In der Ver­hand­lung trat der Geschä­dig­te mit sei­ner Anwäl­tin als Neben­klä­ger auf – nicht die ein­zi­ge Beson­der­heit die­ser Ver­hand­lung. Mit mehr als fünf Stun­den dau­er­te sie auch unge­wöhn­lich lan­ge. Denn Rich­ter Chri­sti­an Johann hat­te nicht weni­ger als elf Zeu­gen zur Beweis­auf­nah­me gela­den – die gan­ze Jugend­cli­que, die sich mut­maß­lich an jenem Tat­abend im Emscher­park auf­hielt.

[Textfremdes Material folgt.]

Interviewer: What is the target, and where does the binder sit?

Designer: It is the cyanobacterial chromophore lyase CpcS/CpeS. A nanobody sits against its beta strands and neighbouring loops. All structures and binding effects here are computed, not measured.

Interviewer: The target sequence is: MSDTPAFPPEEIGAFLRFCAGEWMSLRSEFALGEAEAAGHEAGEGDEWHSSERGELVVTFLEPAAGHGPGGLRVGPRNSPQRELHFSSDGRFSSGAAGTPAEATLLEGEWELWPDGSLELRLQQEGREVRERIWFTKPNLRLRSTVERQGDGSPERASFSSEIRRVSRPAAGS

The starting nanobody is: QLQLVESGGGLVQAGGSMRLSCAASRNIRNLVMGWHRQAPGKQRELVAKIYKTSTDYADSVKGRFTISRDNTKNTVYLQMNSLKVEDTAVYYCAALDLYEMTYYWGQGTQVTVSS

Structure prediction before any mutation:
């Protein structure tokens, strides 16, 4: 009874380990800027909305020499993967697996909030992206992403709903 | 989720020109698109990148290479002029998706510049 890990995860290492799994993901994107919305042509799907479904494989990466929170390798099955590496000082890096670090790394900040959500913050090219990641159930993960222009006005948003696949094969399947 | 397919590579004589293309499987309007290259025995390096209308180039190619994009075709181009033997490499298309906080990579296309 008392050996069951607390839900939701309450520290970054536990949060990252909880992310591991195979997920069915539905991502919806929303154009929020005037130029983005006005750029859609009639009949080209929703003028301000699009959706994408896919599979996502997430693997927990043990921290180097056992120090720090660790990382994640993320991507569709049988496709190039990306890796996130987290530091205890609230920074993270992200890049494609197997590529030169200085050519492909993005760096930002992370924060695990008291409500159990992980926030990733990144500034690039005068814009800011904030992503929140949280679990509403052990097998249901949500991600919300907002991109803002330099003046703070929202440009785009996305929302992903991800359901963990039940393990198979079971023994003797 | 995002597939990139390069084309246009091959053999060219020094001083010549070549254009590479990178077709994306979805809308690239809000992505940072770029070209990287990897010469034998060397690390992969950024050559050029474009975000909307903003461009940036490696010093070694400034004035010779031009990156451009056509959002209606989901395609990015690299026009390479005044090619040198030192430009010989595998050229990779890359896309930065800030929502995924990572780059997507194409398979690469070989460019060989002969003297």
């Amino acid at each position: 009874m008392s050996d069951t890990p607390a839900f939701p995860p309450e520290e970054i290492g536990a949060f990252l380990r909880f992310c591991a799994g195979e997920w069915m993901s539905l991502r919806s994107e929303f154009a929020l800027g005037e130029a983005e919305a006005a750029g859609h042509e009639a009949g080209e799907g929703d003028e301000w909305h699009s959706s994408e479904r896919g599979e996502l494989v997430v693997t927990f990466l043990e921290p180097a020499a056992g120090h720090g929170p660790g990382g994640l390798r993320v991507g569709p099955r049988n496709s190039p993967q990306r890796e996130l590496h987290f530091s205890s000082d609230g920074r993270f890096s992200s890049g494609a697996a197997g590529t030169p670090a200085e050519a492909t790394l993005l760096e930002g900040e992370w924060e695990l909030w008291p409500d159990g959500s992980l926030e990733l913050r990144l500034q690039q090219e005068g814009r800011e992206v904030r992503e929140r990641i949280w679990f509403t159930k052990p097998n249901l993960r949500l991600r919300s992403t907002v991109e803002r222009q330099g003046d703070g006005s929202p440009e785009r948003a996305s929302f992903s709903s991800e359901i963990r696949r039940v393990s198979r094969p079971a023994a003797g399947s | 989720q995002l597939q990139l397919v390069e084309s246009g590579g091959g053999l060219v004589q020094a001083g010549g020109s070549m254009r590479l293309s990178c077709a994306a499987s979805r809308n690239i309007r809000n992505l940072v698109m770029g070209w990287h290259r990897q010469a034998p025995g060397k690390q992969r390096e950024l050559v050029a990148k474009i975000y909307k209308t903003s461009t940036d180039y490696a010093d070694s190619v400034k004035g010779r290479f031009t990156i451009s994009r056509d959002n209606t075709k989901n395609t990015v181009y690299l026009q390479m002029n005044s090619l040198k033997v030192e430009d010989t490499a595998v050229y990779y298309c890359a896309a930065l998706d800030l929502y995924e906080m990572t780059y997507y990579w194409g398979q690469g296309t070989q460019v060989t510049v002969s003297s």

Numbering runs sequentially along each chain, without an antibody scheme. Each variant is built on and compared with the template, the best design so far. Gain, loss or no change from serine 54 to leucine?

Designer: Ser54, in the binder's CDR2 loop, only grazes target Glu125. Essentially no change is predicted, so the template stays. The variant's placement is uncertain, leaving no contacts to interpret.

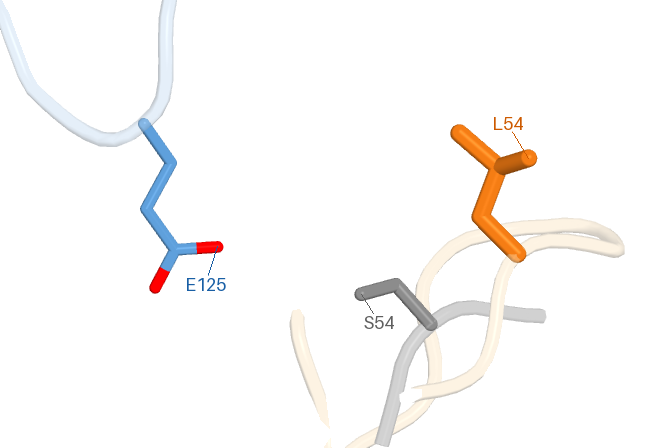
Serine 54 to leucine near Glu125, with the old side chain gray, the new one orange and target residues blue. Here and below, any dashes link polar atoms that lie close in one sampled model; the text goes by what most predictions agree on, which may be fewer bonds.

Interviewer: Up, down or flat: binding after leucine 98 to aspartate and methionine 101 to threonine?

Und auch das dürf­te eine wei­te­re Beson­der­heit gewe­sen sein: Über­ein­stim­mun­gen lie­ßen sich in den Ver­neh­mun­gen der elf Zeu­gen kaum fin­den. Alle Zeu­gen schil­der­ten das, was sich angeb­lich an jenem Abend im Park gese­hen hat­ten, unter­schied­lich. Oder sie wol­len gar nicht dabei gewe­sen sein. Zwar exi­stiert sogar ein Video, das an jenem Abend kurz vor der Tat gedreht wor­den sein soll und spä­ter dann bei Snap­chat hoch­ge­la­den wur­de. Aller­dings lie­ßen sich weder der Urhe­ber noch der genaue Auf­nah­me­zeit­punkt zwei­fels­frei bestim­men.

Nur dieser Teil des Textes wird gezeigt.